*Exercise description*:
Please copy the records below word for word, leaving out the pictures.

Collected data:
---+---
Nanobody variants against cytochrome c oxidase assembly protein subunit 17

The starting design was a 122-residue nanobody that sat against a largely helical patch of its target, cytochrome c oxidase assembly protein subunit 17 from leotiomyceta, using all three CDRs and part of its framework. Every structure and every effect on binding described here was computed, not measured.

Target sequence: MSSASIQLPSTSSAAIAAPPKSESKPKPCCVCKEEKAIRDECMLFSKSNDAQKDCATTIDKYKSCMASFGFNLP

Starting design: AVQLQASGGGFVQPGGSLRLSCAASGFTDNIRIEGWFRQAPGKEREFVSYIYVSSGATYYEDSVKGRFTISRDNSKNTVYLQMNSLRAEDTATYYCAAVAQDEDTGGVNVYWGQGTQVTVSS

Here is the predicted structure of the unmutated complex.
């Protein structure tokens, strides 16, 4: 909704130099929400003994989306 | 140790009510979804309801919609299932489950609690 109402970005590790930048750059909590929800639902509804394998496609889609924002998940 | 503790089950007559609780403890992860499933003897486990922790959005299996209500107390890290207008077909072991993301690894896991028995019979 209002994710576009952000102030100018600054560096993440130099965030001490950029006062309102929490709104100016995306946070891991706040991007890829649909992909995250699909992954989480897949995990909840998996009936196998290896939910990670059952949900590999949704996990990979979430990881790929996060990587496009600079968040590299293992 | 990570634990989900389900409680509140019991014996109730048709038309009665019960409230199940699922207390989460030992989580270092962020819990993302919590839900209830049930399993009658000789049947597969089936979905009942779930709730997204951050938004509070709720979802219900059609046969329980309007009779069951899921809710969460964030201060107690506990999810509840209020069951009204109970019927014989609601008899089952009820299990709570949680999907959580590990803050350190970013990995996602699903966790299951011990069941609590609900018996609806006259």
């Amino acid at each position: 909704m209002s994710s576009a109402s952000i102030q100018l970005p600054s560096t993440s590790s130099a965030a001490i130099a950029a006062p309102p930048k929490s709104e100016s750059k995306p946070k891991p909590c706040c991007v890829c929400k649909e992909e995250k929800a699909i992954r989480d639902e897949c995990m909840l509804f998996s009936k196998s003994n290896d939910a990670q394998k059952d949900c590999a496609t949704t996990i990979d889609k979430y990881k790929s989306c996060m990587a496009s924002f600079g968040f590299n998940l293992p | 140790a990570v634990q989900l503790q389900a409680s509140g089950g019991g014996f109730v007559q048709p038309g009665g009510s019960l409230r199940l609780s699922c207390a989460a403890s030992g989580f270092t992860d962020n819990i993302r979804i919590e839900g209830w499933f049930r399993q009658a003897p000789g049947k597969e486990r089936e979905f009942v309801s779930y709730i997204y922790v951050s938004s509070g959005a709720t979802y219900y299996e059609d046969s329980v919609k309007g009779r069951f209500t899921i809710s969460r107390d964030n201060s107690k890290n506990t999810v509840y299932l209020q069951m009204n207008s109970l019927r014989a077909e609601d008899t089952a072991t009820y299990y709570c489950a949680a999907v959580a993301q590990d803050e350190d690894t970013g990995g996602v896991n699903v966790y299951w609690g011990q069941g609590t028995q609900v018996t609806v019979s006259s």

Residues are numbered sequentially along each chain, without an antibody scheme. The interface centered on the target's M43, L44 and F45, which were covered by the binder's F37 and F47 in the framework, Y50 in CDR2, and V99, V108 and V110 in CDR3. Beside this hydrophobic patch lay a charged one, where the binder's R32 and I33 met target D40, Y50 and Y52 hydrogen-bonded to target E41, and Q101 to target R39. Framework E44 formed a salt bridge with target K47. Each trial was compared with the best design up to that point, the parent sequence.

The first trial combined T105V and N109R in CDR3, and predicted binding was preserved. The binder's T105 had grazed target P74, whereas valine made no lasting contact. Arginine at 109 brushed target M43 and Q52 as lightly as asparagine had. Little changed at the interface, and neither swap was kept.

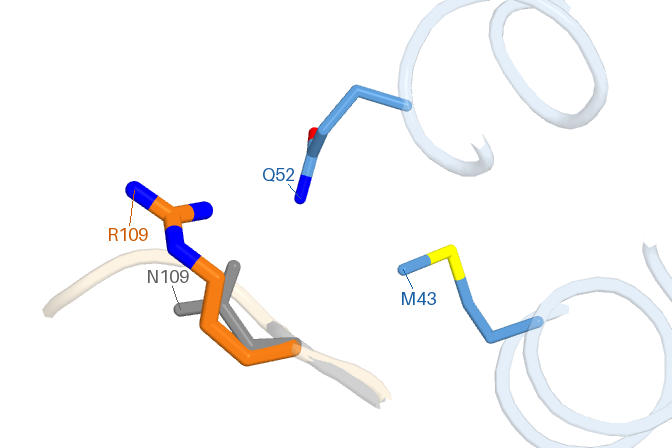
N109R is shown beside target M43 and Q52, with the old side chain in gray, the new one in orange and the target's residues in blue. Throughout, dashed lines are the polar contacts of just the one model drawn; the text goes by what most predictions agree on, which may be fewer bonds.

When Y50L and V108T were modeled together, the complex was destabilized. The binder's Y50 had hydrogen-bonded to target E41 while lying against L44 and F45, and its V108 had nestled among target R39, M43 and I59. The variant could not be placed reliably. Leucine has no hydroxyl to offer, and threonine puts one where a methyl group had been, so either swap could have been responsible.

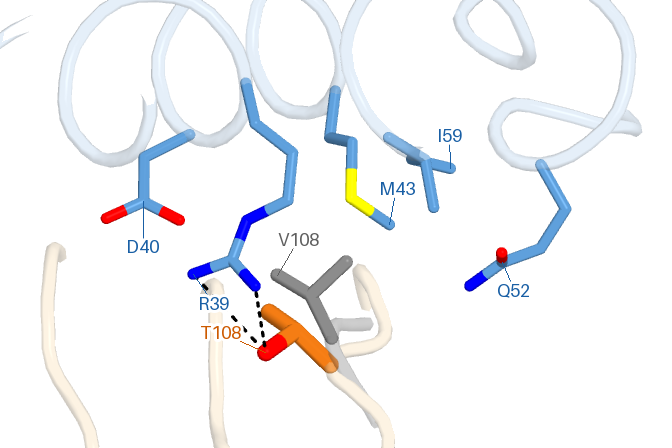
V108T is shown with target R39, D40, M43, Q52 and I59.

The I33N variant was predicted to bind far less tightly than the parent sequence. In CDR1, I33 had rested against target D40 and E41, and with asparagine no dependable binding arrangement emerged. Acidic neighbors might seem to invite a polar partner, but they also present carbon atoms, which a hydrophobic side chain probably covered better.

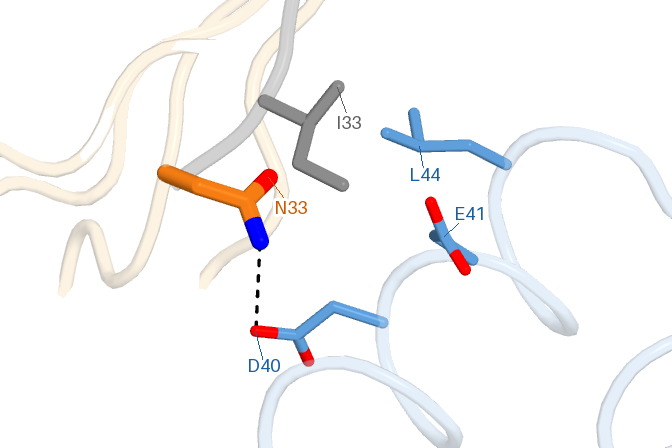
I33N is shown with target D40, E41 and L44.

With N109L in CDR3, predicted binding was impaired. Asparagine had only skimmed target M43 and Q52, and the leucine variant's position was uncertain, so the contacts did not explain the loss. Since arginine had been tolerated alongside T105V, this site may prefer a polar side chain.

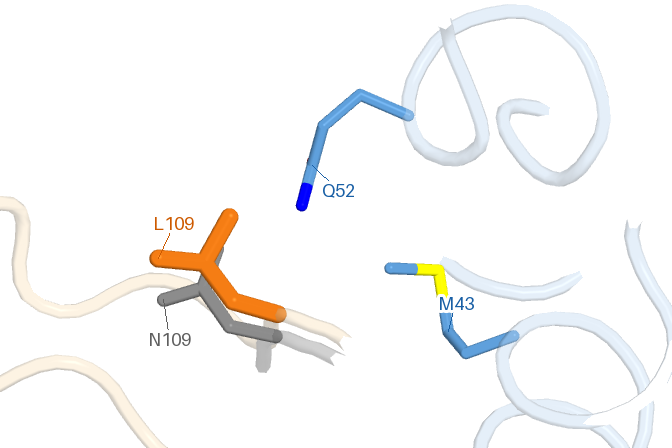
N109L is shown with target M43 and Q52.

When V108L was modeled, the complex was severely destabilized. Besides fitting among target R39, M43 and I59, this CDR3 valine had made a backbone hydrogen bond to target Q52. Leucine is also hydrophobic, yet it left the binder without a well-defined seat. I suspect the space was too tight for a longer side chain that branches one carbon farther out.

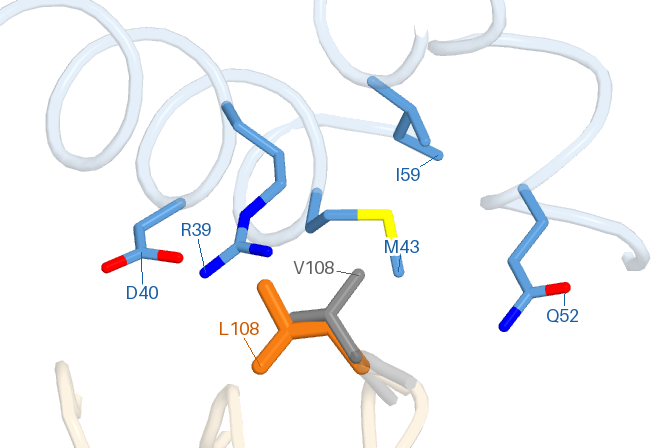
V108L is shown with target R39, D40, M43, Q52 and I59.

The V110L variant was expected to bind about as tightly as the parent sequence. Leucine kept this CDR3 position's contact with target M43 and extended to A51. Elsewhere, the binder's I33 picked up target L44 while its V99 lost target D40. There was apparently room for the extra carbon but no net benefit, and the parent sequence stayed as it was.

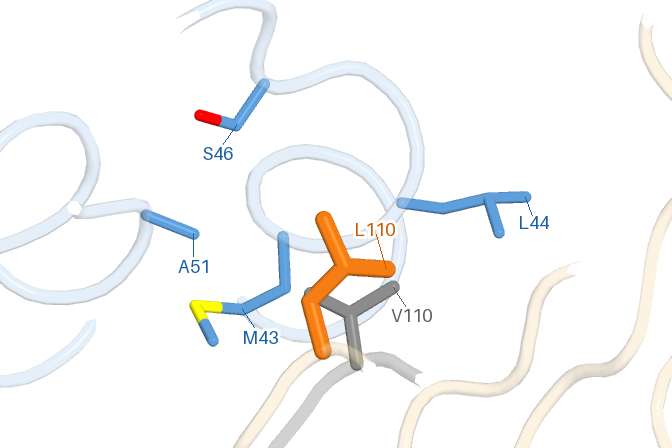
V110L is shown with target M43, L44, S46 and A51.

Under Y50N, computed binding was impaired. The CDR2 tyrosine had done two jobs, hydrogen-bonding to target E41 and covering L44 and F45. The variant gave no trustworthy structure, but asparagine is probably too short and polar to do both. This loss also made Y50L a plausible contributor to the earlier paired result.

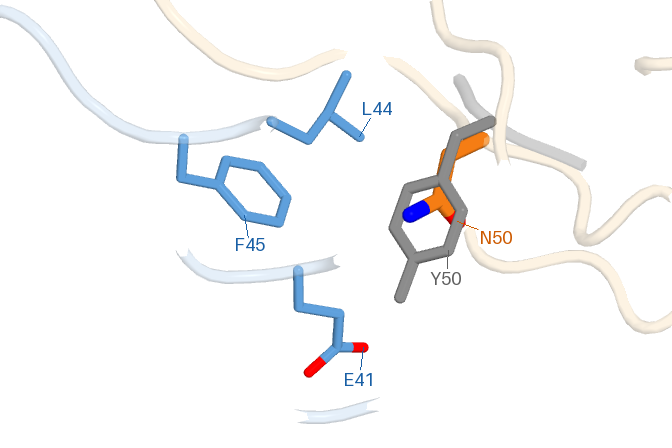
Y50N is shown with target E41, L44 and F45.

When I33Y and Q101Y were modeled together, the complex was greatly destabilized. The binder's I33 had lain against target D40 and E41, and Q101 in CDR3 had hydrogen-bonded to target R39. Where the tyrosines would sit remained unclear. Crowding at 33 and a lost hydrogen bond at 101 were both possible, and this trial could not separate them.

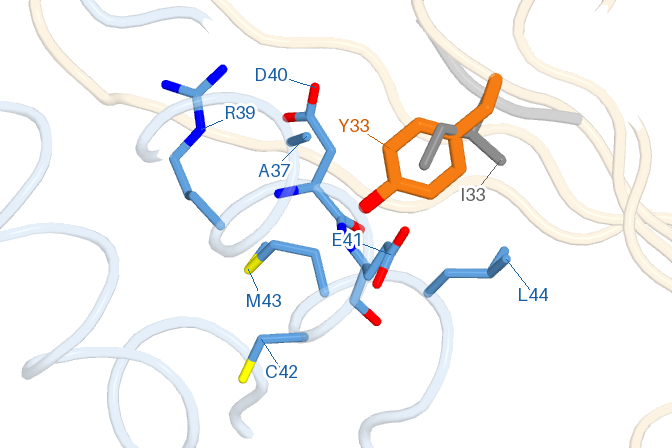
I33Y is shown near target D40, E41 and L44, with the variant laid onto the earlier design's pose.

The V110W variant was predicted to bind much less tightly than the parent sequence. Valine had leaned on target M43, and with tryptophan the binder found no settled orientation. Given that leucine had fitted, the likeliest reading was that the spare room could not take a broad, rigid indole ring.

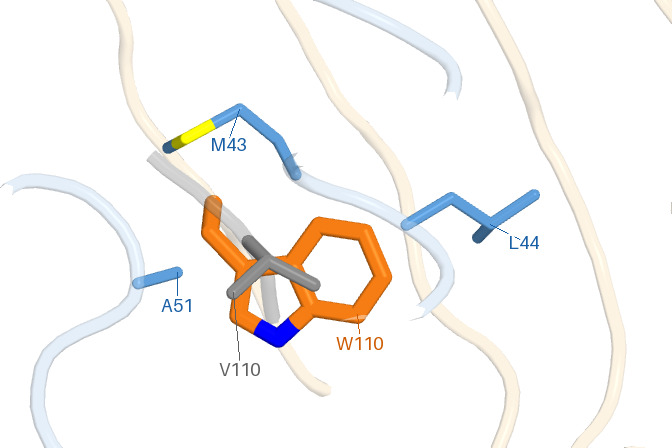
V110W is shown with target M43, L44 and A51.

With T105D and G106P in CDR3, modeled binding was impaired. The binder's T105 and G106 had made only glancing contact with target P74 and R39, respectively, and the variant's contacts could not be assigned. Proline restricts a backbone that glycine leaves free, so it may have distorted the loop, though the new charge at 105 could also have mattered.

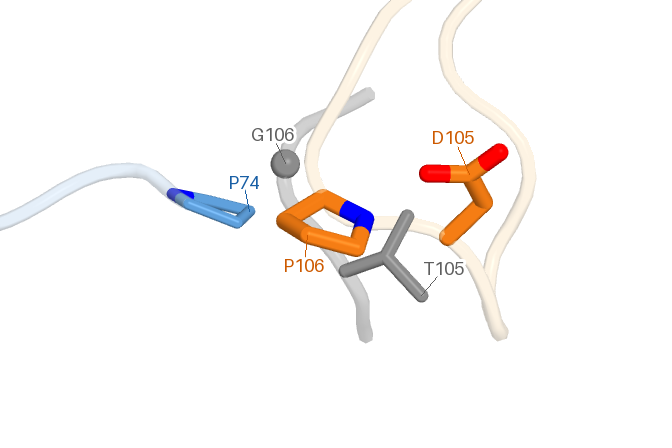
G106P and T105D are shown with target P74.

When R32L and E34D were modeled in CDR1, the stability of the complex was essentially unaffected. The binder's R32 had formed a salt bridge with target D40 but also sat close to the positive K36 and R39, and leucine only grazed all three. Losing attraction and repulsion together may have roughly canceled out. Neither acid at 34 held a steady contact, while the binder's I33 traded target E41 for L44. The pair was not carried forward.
---+---
*Problem solution*:
Nanobody variants against cytochrome c oxidase assembly protein subunit 17

The starting design was a 122-residue nanobody that sat against a largely helical patch of its target, cytochrome c oxidase assembly protein subunit 17 from leotiomyceta, using all three CDRs and part of its framework. Every structure and every effect on binding described here was computed, not measured.

Target sequence: MSSASIQLPSTSSAAIAAPPKSESKPKPCCVCKEEKAIRDECMLFSKSNDAQKDCATTIDKYKSCMASFGFNLP

Starting design: AVQLQASGGGFVQPGGSLRLSCAASGFTDNIRIEGWFRQAPGKEREFVSYIYVSSGATYYEDSVKGRFTISRDNSKNTVYLQMNSLRAEDTATYYCAAVAQDEDTGGVNVYWGQGTQVTVSS

Here is the predicted structure of the unmutated complex.
């Protein structure tokens, strides 16, 4: 909704130099929400003994989306 | 140790009510979804309801919609299932489950609690 109402970005590790930048750059909590929800639902509804394998496609889609924002998940 | 503790089950007559609780403890992860499933003897486990922790959005299996209500107390890290207008077909072991993301690894896991028995019979 209002994710576009952000102030100018600054560096993440130099965030001490950029006062309102929490709104100016995306946070891991706040991007890829649909992909995250699909992954989480897949995990909840998996009936196998290896939910990670059952949900590999949704996990990979979430990881790929996060990587496009600079968040590299293992 | 990570634990989900389900409680509140019991014996109730048709038309009665019960409230199940699922207390989460030992989580270092962020819990993302919590839900209830049930399993009658000789049947597969089936979905009942779930709730997204951050938004509070709720979802219900059609046969329980309007009779069951899921809710969460964030201060107690506990999810509840209020069951009204109970019927014989609601008899089952009820299990709570949680999907959580590990803050350190970013990995996602699903966790299951011990069941609590609900018996609806006259």
């Amino acid at each position: 909704m209002s994710s576009a109402s952000i102030q100018l970005p600054s560096t993440s590790s130099a965030a001490i130099a950029a006062p309102p930048k929490s709104e100016s750059k995306p946070k891991p909590c706040c991007v890829c929400k649909e992909e995250k929800a699909i992954r989480d639902e897949c995990m909840l509804f998996s009936k196998s003994n290896d939910a990670q394998k059952d949900c590999a496609t949704t996990i990979d889609k979430y990881k790929s989306c996060m990587a496009s924002f600079g968040f590299n998940l293992p | 140790a990570v634990q989900l503790q389900a409680s509140g089950g019991g014996f109730v007559q048709p038309g009665g009510s019960l409230r199940l609780s699922c207390a989460a403890s030992g989580f270092t992860d962020n819990i993302r979804i919590e839900g209830w499933f049930r399993q009658a003897p000789g049947k597969e486990r089936e979905f009942v309801s779930y709730i997204y922790v951050s938004s509070g959005a709720t979802y219900y299996e059609d046969s329980v919609k309007g009779r069951f209500t899921i809710s969460r107390d964030n201060s107690k890290n506990t999810v509840y299932l209020q069951m009204n207008s109970l019927r014989a077909e609601d008899t089952a072991t009820y299990y709570c489950a949680a999907v959580a993301q590990d803050e350190d690894t970013g990995g996602v896991n699903v966790y299951w609690g011990q069941g609590t028995q609900v018996t609806v019979s006259s």

Residues are numbered sequentially along each chain, without an antibody scheme. The interface centered on the target's M43, L44 and F45, which were covered by the binder's F37 and F47 in the framework, Y50 in CDR2, and V99, V108 and V110 in CDR3. Beside this hydrophobic patch lay a charged one, where the binder's R32 and I33 met target D40, Y50 and Y52 hydrogen-bonded to target E41, and Q101 to target R39. Framework E44 formed a salt bridge with target K47. Each trial was compared with the best design up to that point, the parent sequence.

The first trial combined T105V and N109R in CDR3, and predicted binding was preserved. The binder's T105 had grazed target P74, whereas valine made no lasting contact. Arginine at 109 brushed target M43 and Q52 as lightly as asparagine had. Little changed at the interface, and neither swap was kept.

N109R is shown beside target M43 and Q52, with the old side chain in gray, the new one in orange and the target's residues in blue. Throughout, dashed lines are the polar contacts of just the one model drawn; the text goes by what most predictions agree on, which may be fewer bonds.

When Y50L and V108T were modeled together, the complex was destabilized. The binder's Y50 had hydrogen-bonded to target E41 while lying against L44 and F45, and its V108 had nestled among target R39, M43 and I59. The variant could not be placed reliably. Leucine has no hydroxyl to offer, and threonine puts one where a methyl group had been, so either swap could have been responsible.

V108T is shown with target R39, D40, M43, Q52 and I59.

The I33N variant was predicted to bind far less tightly than the parent sequence. In CDR1, I33 had rested against target D40 and E41, and with asparagine no dependable binding arrangement emerged. Acidic neighbors might seem to invite a polar partner, but they also present carbon atoms, which a hydrophobic side chain probably covered better.

I33N is shown with target D40, E41 and L44.

With N109L in CDR3, predicted binding was impaired. Asparagine had only skimmed target M43 and Q52, and the leucine variant's position was uncertain, so the contacts did not explain the loss. Since arginine had been tolerated alongside T105V, this site may prefer a polar side chain.

N109L is shown with target M43 and Q52.

When V108L was modeled, the complex was severely destabilized. Besides fitting among target R39, M43 and I59, this CDR3 valine had made a backbone hydrogen bond to target Q52. Leucine is also hydrophobic, yet it left the binder without a well-defined seat. I suspect the space was too tight for a longer side chain that branches one carbon farther out.

V108L is shown with target R39, D40, M43, Q52 and I59.

The V110L variant was expected to bind about as tightly as the parent sequence. Leucine kept this CDR3 position's contact with target M43 and extended to A51. Elsewhere, the binder's I33 picked up target L44 while its V99 lost target D40. There was apparently room for the extra carbon but no net benefit, and the parent sequence stayed as it was.

V110L is shown with target M43, L44, S46 and A51.

Under Y50N, computed binding was impaired. The CDR2 tyrosine had done two jobs, hydrogen-bonding to target E41 and covering L44 and F45. The variant gave no trustworthy structure, but asparagine is probably too short and polar to do both. This loss also made Y50L a plausible contributor to the earlier paired result.

Y50N is shown with target E41, L44 and F45.

When I33Y and Q101Y were modeled together, the complex was greatly destabilized. The binder's I33 had lain against target D40 and E41, and Q101 in CDR3 had hydrogen-bonded to target R39. Where the tyrosines would sit remained unclear. Crowding at 33 and a lost hydrogen bond at 101 were both possible, and this trial could not separate them.

I33Y is shown near target D40, E41 and L44, with the variant laid onto the earlier design's pose.

The V110W variant was predicted to bind much less tightly than the parent sequence. Valine had leaned on target M43, and with tryptophan the binder found no settled orientation. Given that leucine had fitted, the likeliest reading was that the spare room could not take a broad, rigid indole ring.

V110W is shown with target M43, L44 and A51.

With T105D and G106P in CDR3, modeled binding was impaired. The binder's T105 and G106 had made only glancing contact with target P74 and R39, respectively, and the variant's contacts could not be assigned. Proline restricts a backbone that glycine leaves free, so it may have distorted the loop, though the new charge at 105 could also have mattered.

G106P and T105D are shown with target P74.

When R32L and E34D were modeled in CDR1, the stability of the complex was essentially unaffected. The binder's R32 had formed a salt bridge with target D40 but also sat close to the positive K36 and R39, and leucine only grazed all three. Losing attraction and repulsion together may have roughly canceled out. Neither acid at 34 held a steady contact, while the binder's I33 traded target E41 for L44. The pair was not carried forward.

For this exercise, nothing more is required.